TASK:
Below this sentence is a listing; return exactly its lines from the one with "F32L with target P19, W28, I29, H30 and P31." to the one with "Applied to the running best, Y16E, K33R", both kept, and nothing more.
PROVIDED RECORDS START
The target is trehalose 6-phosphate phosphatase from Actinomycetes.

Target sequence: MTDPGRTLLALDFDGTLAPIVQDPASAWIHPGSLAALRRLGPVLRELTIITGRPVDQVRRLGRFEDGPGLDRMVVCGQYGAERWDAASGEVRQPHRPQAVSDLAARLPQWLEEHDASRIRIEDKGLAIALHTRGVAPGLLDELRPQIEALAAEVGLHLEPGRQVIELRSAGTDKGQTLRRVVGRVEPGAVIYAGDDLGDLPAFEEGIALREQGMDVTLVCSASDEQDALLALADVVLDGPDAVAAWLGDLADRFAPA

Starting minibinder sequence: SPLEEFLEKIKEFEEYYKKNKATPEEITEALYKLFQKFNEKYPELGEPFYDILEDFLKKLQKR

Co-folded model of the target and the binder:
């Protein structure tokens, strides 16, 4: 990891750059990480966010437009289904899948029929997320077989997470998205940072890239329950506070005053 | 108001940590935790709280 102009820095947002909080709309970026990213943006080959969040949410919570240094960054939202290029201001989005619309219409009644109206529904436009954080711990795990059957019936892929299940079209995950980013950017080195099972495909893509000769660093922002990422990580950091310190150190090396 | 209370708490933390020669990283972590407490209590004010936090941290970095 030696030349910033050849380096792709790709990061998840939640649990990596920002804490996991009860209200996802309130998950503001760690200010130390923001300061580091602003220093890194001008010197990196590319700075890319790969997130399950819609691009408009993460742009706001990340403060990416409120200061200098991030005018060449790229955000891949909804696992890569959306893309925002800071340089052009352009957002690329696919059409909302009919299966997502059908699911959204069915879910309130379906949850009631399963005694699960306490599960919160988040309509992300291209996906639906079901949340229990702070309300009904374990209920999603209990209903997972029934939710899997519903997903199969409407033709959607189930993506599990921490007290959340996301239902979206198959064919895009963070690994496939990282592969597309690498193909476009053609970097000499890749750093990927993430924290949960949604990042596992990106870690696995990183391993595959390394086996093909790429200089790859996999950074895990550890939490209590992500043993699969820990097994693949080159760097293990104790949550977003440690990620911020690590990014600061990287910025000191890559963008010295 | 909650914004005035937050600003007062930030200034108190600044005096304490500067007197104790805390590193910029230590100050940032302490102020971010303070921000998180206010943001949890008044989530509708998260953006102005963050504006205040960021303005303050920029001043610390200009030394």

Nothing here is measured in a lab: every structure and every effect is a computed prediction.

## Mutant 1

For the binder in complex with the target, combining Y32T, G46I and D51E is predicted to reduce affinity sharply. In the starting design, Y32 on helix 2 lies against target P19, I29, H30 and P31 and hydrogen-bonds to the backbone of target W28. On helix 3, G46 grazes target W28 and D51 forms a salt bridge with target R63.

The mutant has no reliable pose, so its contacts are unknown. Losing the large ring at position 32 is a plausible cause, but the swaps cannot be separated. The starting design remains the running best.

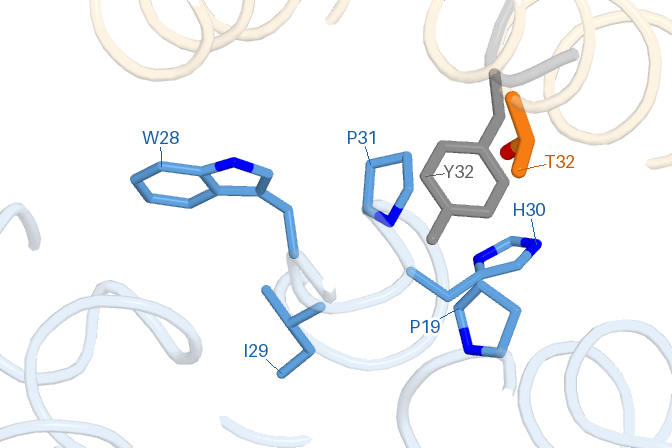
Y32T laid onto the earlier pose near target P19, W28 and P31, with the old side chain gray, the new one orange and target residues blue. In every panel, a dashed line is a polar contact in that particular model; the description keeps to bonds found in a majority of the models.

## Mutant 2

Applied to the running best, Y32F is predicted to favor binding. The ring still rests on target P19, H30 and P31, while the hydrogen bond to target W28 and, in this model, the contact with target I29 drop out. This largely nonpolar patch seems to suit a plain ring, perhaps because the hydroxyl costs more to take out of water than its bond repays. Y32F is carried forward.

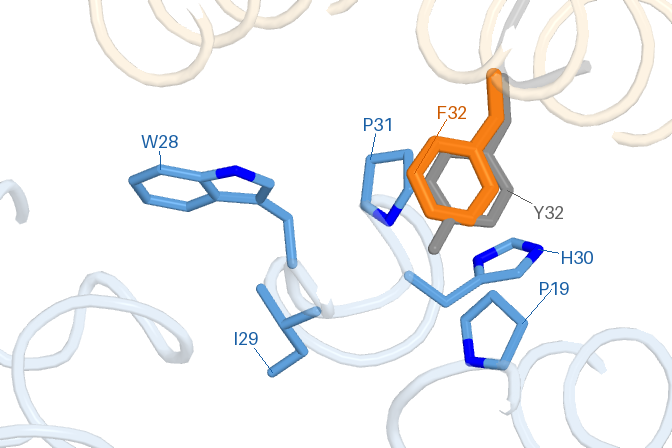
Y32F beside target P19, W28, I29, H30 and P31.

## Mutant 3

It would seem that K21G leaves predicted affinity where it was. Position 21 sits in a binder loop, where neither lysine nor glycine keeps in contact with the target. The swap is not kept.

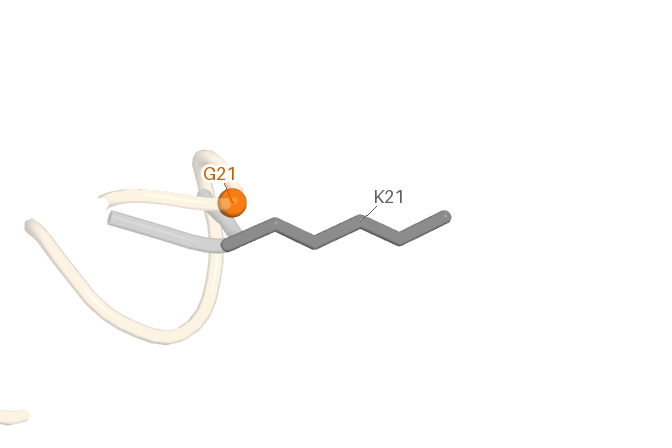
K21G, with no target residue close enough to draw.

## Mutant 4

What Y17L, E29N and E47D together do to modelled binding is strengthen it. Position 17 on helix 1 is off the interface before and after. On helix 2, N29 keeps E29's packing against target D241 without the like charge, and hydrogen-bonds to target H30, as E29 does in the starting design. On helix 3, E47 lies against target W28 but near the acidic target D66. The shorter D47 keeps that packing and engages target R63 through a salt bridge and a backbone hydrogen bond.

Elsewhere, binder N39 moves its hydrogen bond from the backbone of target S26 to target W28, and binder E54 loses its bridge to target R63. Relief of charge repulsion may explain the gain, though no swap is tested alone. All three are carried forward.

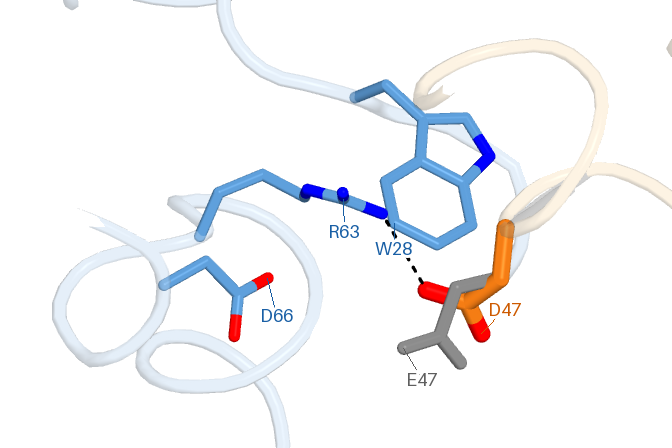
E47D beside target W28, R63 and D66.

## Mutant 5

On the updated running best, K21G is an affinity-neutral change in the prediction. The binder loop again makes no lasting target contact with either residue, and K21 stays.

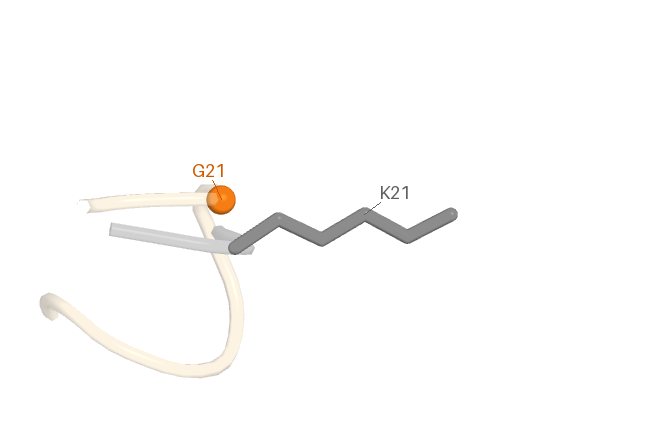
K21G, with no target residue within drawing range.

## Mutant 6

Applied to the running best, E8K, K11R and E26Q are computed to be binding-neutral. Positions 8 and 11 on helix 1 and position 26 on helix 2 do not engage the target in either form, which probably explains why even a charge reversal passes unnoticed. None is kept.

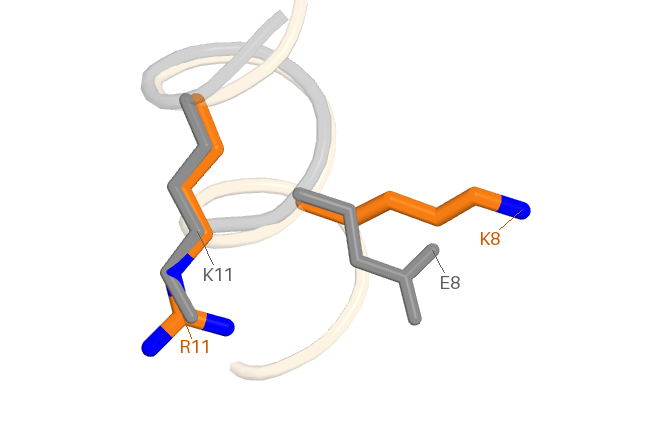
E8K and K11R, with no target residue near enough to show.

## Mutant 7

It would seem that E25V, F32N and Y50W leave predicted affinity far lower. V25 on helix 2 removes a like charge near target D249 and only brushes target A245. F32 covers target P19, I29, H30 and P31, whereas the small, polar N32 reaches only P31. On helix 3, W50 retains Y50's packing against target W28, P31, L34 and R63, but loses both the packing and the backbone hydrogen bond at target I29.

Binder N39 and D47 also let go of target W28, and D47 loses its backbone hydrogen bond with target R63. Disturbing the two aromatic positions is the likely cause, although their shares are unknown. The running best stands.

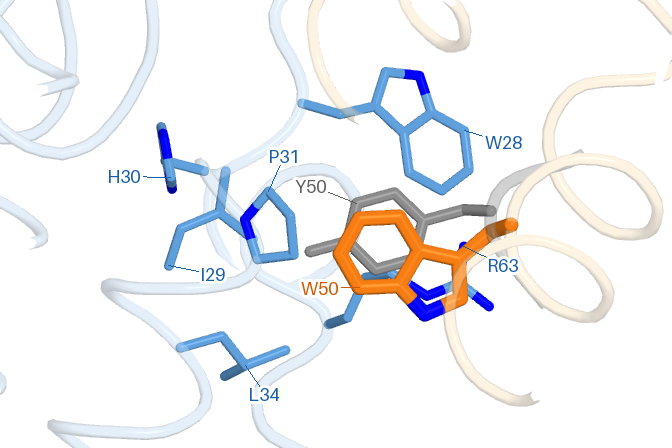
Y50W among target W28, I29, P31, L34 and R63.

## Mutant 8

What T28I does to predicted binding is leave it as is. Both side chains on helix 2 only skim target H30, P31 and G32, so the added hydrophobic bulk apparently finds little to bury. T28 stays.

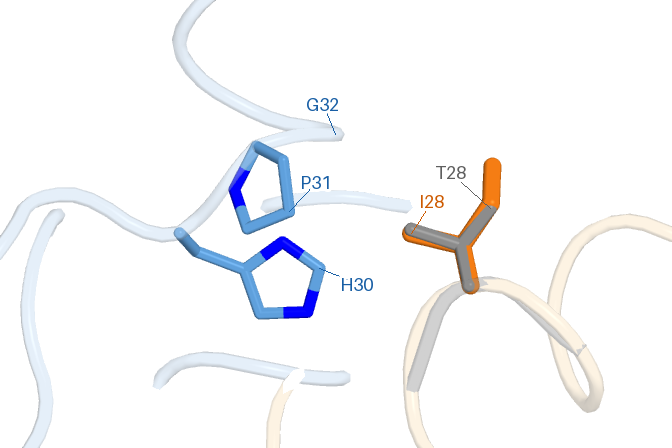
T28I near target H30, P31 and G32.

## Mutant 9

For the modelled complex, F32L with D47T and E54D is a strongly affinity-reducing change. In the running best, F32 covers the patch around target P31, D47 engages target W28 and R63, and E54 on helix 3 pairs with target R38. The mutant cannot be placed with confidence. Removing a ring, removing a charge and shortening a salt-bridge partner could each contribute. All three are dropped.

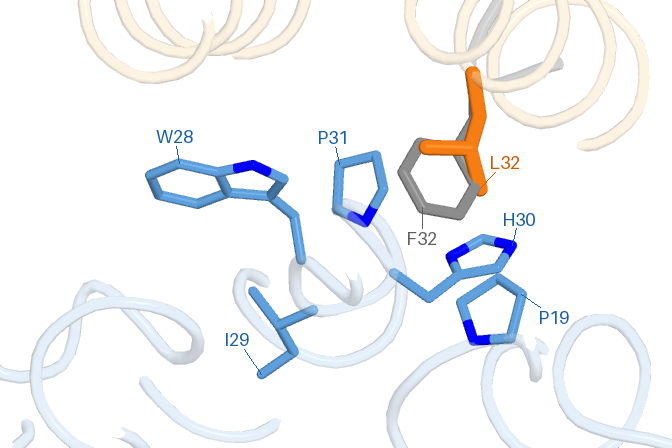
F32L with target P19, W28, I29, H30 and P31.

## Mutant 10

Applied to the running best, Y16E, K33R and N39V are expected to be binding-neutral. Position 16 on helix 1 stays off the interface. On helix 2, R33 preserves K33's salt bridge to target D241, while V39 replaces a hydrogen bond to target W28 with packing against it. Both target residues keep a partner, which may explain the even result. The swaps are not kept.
PROVIDED RECORDS END
PROVIDED RECORDS START
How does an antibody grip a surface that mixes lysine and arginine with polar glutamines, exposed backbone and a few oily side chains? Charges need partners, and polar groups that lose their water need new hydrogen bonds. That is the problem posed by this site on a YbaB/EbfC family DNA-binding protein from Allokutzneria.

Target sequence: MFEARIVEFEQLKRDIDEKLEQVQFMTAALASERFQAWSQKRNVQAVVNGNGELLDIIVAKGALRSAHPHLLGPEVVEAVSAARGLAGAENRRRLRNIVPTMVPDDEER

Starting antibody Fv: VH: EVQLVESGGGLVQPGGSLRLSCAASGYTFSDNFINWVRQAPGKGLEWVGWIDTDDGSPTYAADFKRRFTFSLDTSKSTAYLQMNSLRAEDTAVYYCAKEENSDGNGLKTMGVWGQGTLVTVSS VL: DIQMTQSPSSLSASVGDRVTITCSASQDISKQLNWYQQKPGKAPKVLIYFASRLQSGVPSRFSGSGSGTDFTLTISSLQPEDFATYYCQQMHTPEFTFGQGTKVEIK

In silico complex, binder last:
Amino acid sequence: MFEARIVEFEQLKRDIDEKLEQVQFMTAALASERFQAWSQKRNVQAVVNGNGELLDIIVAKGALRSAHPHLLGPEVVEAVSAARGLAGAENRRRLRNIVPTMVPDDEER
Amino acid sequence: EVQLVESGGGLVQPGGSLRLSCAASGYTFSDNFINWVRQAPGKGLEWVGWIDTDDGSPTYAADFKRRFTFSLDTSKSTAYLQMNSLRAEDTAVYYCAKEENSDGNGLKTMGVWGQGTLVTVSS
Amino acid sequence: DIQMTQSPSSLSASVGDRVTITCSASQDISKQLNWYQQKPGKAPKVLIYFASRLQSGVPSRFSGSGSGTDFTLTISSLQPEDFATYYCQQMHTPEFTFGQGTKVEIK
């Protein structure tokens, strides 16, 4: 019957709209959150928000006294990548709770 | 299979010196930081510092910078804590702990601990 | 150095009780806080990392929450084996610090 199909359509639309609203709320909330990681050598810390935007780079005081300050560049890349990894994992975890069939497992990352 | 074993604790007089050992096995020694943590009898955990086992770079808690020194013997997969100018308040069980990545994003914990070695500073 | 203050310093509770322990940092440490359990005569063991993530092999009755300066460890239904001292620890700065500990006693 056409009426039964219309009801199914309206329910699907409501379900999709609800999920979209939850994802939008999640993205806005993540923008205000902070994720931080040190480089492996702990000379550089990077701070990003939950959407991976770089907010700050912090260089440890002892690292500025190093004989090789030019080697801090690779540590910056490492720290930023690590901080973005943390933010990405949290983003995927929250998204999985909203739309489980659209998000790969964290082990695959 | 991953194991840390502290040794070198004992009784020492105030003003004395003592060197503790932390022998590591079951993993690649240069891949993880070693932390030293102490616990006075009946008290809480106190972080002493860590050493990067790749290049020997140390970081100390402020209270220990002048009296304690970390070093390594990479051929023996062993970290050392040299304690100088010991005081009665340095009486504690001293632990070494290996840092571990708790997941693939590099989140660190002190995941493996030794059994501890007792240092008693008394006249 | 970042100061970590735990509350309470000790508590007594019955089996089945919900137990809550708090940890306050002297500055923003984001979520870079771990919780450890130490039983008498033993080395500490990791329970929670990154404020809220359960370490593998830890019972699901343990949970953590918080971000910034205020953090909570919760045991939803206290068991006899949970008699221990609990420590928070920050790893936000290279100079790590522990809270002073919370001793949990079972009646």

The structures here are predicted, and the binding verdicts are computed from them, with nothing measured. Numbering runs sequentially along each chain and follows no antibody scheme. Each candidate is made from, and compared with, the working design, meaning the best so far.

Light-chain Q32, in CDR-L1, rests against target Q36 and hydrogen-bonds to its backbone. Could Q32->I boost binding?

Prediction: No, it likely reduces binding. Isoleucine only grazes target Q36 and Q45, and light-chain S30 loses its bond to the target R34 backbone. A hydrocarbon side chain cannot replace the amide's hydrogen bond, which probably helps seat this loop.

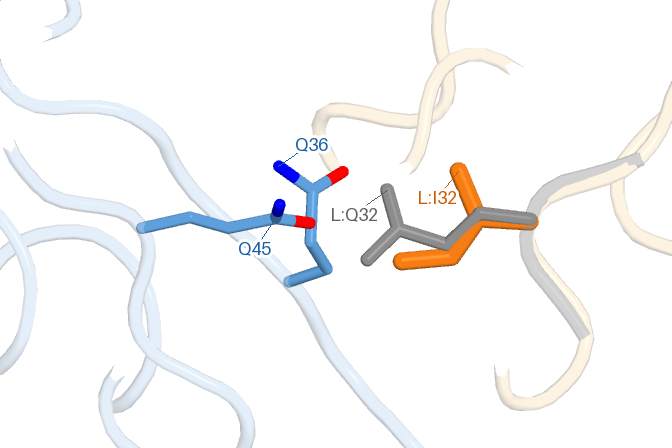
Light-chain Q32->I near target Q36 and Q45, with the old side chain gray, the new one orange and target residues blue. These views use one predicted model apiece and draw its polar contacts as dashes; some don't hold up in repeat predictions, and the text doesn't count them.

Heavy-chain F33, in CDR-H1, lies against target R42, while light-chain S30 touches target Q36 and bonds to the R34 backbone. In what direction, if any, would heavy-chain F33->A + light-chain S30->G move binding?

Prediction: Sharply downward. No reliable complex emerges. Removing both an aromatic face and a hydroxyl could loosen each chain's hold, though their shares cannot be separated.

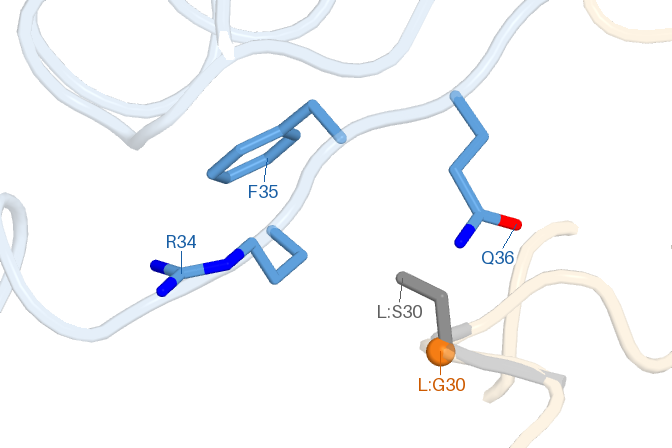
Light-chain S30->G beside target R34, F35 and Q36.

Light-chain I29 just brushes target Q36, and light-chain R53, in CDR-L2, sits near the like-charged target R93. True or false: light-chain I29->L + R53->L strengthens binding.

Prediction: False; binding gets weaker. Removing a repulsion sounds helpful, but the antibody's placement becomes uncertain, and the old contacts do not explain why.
PROVIDED RECORDS END
RESULT OF THE TASK:
F32L with target P19, W28, I29, H30 and P31.

## Mutant 10

Applied to the running best, Y16E, K33R and N39V are expected to be binding-neutral. Position 16 on helix 1 stays off the interface. On helix 2, R33 preserves K33's salt bridge to target D241, while V39 replaces a hydrogen bond to target W28 with packing against it. Both target residues keep a partner, which may explain the even result. The swaps are not kept.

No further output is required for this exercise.